Demand by real money accounts lifted most emerging Asian currencies, suggesting inflows to the region may continue over the medium term after the dame kind of investors cut exposure to the region last month.
The Philippine central bank (BSP) was spotted buying dollars, but they appeared to just slow down the peso's strength, not to defend a certain level, dealers said, after data on Tuesday showed the country's price pressures have been greater than previously reported.
"This morning BSP gave the cue when they stepped aside at 43.00. So BSP interventions more like leaning against the wind to limit the speed rather than a committed line in the sand," said Saktiandi Supaat, head of FX Research at Maybank in Singapore.
"Imported inflation seems to be a focus for now and using PHP to restrain it," he said, adding that the intervention could still substantially contain the appreciation.
Still, he sees the peso seen strengthening past this year's high of 42.635 per dollar by the end of August, barring no external shocks or line in the sand by BSP.
This year, unlike before, Asian foreign exchange authorities have allowed their currencies to strengthen in order to fight inflation, especially prices pressure from imports, although they have been spotted buying dollars to slow the gains.
The interventions have been seen just as efforts to contain gains, not to reverse a market trend or to defend certain levels, dealers said.
South Korea, which dealers said had intervened earlier this month, was not spotted buying dollars on Wednesday, despite heightening caution over their steps as the won threatened to touch a 34-month high hit on Monday.
Seoul has pledged to focus policy on stabilizing prices and there has been speculation among traders that the government was allowing the won's appreciation as a way to cushion imported inflation as overall consumer inflation stays stubbornly above the upper ceiling of the central bank's target.
The stance, which most Asian policymakers have taken, is seen supporting emerging Asian currencies, along with inflows to the region that has stronger economic fundamentals than developed markets have.
The regional units are expected to keep enjoying investment flows, although these may dip on concerns over the euro zone's debt crisis and a slowing global economy, analysts and dealers said.
"The market remains happy to sell USD/Asia bounces.
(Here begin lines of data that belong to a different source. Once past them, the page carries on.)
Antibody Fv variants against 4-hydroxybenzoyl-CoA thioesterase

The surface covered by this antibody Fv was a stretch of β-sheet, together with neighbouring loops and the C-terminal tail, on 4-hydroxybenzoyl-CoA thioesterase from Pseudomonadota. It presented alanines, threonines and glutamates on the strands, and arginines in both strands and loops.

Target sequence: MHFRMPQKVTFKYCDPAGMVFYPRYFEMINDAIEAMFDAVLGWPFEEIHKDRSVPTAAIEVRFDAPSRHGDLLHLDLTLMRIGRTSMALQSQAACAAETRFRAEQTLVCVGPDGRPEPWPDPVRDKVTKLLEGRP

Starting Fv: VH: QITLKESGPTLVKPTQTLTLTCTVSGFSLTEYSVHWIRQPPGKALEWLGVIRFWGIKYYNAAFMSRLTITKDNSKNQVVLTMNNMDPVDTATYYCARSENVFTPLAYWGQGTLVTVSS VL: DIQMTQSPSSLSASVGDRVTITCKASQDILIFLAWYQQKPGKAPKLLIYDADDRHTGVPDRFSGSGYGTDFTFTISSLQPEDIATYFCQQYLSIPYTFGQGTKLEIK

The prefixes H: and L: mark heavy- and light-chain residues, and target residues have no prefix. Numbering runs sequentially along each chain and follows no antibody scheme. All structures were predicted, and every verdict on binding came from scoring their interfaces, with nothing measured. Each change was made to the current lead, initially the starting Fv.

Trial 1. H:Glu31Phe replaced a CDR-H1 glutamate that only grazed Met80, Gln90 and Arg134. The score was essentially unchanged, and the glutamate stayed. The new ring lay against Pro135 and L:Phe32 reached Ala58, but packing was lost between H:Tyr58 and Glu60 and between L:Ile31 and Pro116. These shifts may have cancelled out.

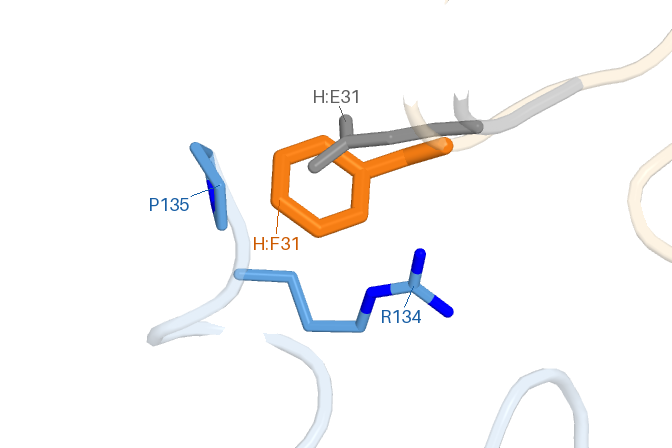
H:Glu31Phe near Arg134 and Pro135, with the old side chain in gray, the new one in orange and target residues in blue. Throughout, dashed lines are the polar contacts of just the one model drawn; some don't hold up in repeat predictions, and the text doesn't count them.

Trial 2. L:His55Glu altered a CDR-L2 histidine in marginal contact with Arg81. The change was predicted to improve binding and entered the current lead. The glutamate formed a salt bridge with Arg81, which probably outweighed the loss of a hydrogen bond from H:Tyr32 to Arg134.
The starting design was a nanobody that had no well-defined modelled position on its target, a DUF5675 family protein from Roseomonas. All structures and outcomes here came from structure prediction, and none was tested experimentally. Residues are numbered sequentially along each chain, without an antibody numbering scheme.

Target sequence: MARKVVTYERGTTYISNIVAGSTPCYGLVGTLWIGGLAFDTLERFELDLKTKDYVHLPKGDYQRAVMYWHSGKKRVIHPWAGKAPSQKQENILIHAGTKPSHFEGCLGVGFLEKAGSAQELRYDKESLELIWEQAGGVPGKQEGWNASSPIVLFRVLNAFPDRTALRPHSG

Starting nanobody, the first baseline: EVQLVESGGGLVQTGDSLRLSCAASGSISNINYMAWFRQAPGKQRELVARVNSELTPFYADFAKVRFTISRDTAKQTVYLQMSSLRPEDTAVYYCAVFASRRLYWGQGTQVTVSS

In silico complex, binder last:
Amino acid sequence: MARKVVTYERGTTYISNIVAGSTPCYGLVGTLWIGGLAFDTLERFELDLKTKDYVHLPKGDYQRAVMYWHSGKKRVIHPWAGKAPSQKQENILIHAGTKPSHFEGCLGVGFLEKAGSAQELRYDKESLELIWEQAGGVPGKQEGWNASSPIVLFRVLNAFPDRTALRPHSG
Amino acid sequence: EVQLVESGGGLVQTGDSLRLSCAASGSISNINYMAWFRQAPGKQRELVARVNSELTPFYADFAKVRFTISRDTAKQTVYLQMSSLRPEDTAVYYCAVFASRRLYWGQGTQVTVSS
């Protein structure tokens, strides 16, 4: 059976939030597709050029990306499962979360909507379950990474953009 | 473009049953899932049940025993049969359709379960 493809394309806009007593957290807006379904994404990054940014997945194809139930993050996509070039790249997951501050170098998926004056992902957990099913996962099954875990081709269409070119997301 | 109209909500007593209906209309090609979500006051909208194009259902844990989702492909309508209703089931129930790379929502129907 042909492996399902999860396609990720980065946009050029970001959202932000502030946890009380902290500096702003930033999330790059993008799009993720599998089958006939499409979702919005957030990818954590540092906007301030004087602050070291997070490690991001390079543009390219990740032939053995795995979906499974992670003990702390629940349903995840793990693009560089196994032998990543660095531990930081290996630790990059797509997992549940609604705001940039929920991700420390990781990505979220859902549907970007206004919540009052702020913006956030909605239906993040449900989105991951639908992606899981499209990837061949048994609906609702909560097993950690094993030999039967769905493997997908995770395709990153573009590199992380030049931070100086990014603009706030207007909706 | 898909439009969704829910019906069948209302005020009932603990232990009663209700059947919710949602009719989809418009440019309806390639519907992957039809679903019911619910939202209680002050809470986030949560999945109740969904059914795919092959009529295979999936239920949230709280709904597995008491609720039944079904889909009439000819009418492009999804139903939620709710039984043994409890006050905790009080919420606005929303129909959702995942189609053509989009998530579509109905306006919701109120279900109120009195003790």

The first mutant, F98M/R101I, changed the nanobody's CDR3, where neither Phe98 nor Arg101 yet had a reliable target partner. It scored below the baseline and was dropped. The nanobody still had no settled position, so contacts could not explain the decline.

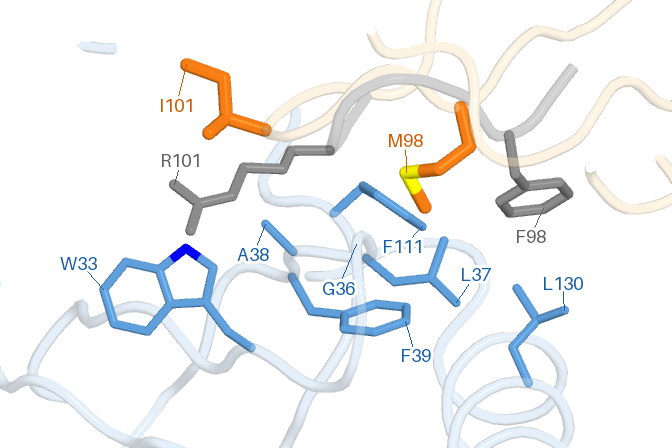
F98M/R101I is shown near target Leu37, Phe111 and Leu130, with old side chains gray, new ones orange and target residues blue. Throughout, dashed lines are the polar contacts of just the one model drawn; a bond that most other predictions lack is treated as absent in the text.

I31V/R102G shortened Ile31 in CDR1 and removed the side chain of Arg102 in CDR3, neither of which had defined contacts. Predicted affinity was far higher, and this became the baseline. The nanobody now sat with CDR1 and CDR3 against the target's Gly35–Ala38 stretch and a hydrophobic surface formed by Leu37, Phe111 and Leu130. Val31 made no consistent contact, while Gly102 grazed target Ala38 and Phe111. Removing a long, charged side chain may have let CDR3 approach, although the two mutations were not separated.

We continue to see net equity inflows, perhaps a fresh quarter is seeing new money get put to work," said Westpac currency strategist Jonathan Cavenagh in Singapore.
PESO
The peso gained up to 0.5 percent to 42.83 per dollar, the strongest since May 4 on macro funds' demand and stop-loss dollar sales.
One-year dollar/peso non-deliverable forwards (NDFs) also slid 0.4 percent to 43.170, the lowest since June 10, catching up with the spot move.
Interbank speculators had built dollar-long positions on views that the central bank would defend the 43.00 line for the spot, but they had to clear those positions when no intervention was spotted at that level.